- _Exercise aim_
Take the entries below and print, exactly, the stretch from the line containing "The starting design, a" through the line containing "Computed backbone of", both included.
-- Material for this exercise follows --
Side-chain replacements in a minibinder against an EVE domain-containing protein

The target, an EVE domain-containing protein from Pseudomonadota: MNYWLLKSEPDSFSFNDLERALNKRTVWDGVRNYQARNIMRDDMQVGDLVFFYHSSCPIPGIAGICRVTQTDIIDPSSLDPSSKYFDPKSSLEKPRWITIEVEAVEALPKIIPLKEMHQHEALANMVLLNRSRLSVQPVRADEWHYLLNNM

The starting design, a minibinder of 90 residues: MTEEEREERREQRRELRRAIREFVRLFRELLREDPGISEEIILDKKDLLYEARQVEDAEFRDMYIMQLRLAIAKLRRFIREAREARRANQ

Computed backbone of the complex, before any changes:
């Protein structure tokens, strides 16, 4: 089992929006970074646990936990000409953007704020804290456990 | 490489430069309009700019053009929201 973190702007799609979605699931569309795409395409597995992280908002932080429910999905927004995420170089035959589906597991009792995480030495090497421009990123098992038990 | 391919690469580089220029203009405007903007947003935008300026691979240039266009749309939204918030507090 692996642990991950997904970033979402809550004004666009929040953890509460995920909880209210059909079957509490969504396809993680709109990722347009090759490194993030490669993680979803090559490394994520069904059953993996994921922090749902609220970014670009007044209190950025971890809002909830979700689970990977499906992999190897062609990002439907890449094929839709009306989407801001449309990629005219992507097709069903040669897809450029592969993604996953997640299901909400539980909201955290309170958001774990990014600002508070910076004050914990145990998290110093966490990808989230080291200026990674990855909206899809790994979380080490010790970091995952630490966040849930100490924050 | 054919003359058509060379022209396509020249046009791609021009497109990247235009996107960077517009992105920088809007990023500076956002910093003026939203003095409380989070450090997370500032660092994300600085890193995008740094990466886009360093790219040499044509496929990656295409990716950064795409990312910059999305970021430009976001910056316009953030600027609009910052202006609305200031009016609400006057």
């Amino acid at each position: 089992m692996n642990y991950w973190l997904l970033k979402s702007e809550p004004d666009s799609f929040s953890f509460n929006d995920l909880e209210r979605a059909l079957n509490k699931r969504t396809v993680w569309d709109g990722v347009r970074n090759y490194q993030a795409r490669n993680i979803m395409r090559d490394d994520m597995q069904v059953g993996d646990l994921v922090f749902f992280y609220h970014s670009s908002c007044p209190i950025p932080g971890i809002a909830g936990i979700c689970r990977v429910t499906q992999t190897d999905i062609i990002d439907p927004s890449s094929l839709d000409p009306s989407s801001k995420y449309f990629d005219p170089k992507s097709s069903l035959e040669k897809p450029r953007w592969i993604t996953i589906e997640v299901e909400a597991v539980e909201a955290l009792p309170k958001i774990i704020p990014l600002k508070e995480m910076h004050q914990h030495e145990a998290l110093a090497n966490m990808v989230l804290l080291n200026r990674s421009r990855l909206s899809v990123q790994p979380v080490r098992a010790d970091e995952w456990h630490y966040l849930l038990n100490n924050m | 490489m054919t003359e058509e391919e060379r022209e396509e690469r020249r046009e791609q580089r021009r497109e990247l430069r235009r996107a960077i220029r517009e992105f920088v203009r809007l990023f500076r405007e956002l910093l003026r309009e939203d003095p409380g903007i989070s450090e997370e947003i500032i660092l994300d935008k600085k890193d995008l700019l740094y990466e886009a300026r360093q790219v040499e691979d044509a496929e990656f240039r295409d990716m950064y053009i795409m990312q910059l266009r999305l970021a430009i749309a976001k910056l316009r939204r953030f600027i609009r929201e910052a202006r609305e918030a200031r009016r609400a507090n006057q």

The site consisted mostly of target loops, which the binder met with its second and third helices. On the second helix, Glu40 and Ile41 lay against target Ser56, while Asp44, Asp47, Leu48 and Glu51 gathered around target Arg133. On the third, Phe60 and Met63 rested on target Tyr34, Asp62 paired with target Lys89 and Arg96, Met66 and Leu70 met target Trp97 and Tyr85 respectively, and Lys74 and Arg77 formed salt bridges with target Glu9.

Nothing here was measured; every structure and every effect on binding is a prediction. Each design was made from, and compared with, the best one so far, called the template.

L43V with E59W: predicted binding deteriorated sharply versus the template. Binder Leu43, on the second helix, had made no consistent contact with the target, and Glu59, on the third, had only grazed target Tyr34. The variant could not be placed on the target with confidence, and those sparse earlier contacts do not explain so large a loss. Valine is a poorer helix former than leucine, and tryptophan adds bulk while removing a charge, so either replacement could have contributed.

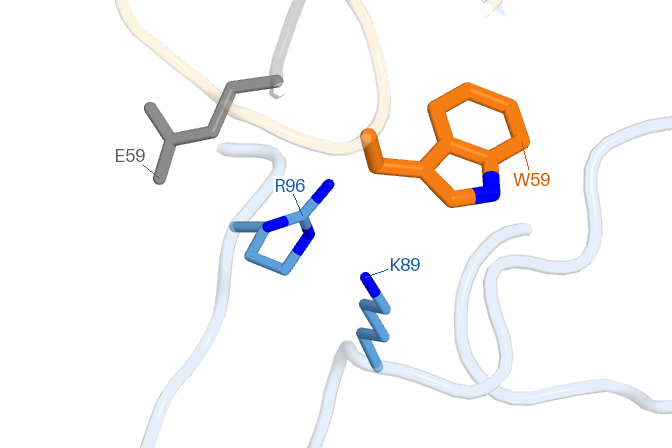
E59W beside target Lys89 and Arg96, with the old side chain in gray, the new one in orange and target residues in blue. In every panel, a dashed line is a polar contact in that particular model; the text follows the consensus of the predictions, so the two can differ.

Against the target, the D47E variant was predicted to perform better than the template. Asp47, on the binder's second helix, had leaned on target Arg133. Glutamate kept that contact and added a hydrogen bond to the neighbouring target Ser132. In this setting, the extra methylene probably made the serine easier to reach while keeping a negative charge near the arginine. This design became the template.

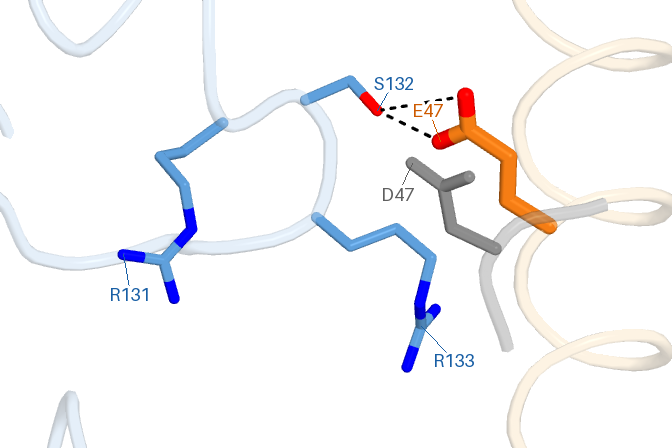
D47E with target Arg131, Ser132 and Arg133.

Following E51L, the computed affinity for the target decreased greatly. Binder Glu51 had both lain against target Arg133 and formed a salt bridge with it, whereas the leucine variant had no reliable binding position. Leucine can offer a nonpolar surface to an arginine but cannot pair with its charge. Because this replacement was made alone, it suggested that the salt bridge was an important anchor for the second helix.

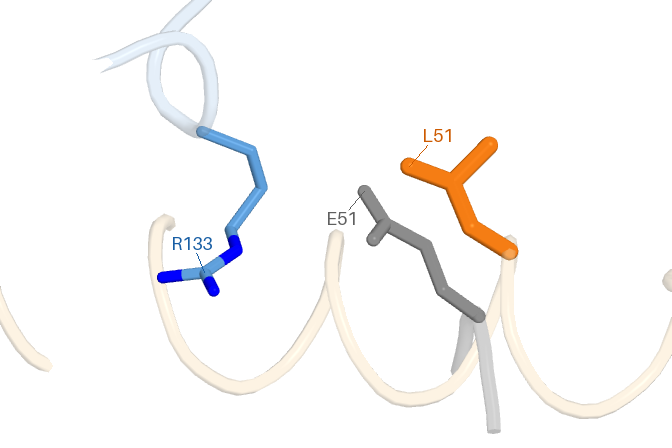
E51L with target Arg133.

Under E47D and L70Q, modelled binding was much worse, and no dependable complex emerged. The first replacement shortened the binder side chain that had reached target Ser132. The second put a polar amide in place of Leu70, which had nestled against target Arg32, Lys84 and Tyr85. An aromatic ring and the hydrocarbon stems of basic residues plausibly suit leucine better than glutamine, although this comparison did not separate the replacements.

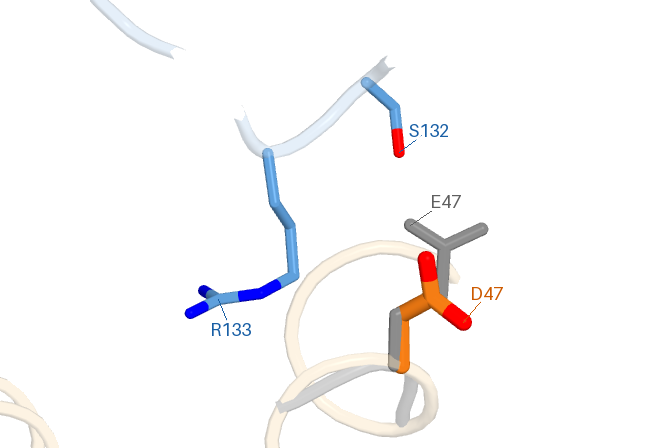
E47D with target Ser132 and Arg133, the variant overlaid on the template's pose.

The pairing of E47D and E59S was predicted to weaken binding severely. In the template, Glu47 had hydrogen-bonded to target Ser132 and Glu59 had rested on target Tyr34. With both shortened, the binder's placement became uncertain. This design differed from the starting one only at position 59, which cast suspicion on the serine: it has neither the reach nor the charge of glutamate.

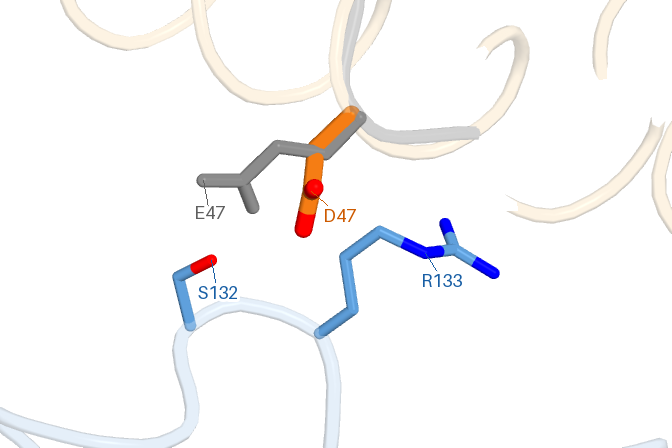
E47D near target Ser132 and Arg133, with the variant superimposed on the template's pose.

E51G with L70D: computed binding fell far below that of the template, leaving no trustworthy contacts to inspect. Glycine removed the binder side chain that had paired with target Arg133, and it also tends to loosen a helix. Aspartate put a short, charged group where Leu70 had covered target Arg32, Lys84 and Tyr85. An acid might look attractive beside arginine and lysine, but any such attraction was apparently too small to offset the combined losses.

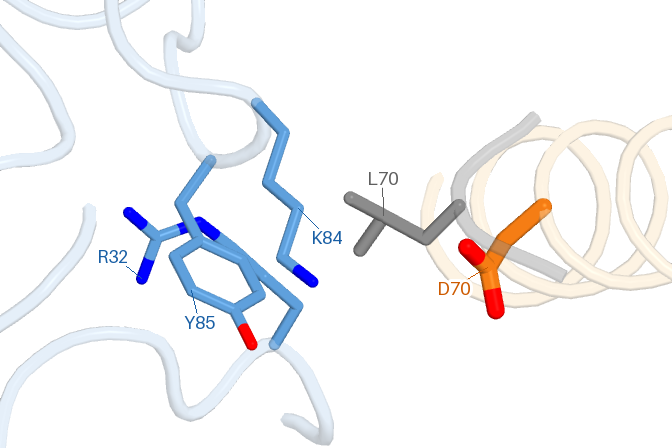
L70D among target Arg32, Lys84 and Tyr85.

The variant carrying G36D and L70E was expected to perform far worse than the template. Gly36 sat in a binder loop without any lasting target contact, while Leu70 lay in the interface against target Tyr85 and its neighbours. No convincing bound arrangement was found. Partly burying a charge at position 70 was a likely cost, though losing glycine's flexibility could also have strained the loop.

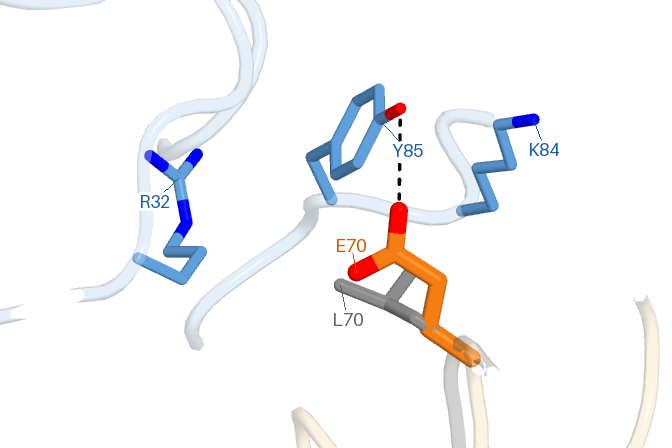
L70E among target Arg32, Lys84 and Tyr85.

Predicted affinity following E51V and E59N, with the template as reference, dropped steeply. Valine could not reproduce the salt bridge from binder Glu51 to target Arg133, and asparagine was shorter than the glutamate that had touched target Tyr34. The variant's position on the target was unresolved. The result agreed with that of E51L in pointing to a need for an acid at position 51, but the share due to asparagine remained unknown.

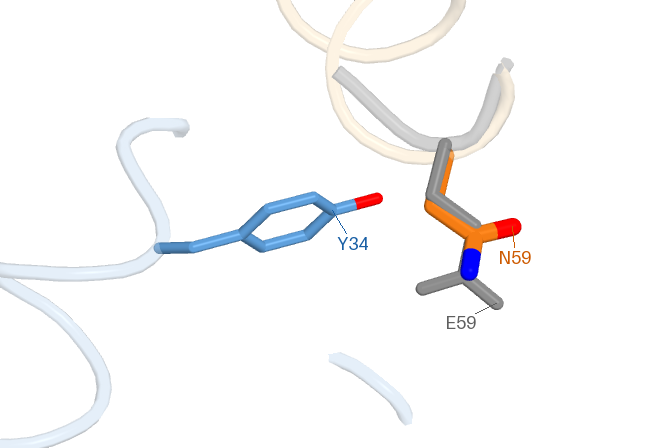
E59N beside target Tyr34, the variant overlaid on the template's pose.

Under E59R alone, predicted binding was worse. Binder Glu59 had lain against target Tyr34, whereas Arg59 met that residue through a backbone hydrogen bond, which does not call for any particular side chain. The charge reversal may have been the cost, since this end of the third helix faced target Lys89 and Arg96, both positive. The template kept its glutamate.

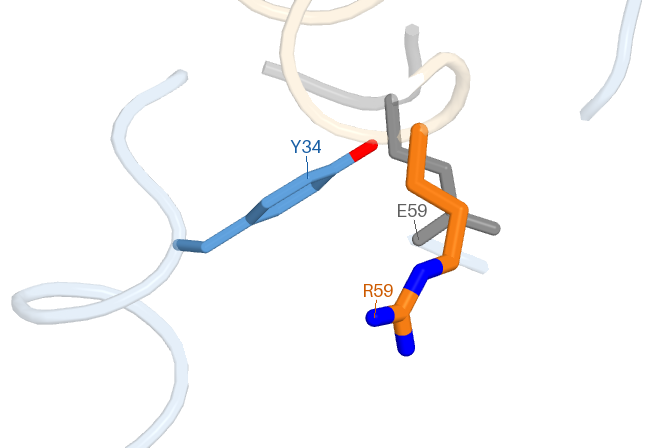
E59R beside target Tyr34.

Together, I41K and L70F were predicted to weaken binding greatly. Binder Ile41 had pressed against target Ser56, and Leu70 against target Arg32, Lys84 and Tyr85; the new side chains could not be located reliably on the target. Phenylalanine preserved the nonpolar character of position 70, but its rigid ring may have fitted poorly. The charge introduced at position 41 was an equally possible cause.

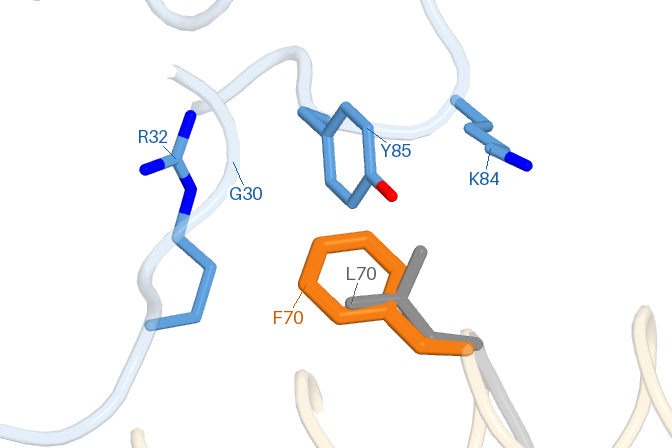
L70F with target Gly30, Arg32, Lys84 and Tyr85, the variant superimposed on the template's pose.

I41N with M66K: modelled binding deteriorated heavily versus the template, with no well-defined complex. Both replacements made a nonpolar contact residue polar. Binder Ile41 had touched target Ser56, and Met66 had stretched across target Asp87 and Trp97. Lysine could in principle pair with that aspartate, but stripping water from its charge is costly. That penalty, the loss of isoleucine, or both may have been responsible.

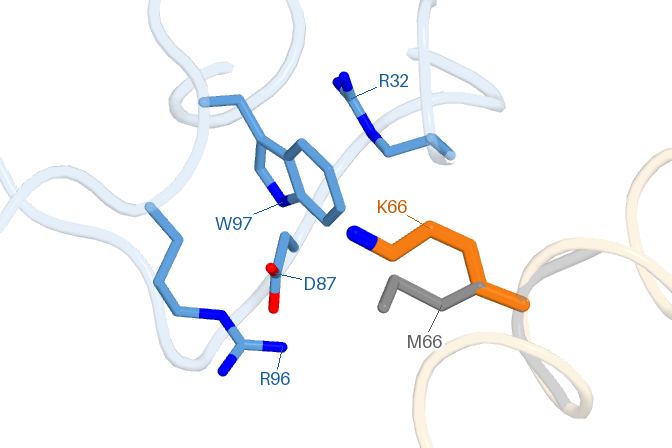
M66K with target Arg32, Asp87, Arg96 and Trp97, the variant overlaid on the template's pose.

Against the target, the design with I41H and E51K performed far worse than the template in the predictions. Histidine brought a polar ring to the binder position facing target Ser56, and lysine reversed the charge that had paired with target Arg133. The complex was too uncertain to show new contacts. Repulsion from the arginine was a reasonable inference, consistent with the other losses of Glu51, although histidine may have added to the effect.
-- Material for this exercise concluded --
- _Exercise answer_
The starting design, a minibinder of 90 residues: MTEEEREERREQRRELRRAIREFVRLFRELLREDPGISEEIILDKKDLLYEARQVEDAEFRDMYIMQLRLAIAKLRRFIREAREARRANQ

Computed backbone of the complex, before any changes:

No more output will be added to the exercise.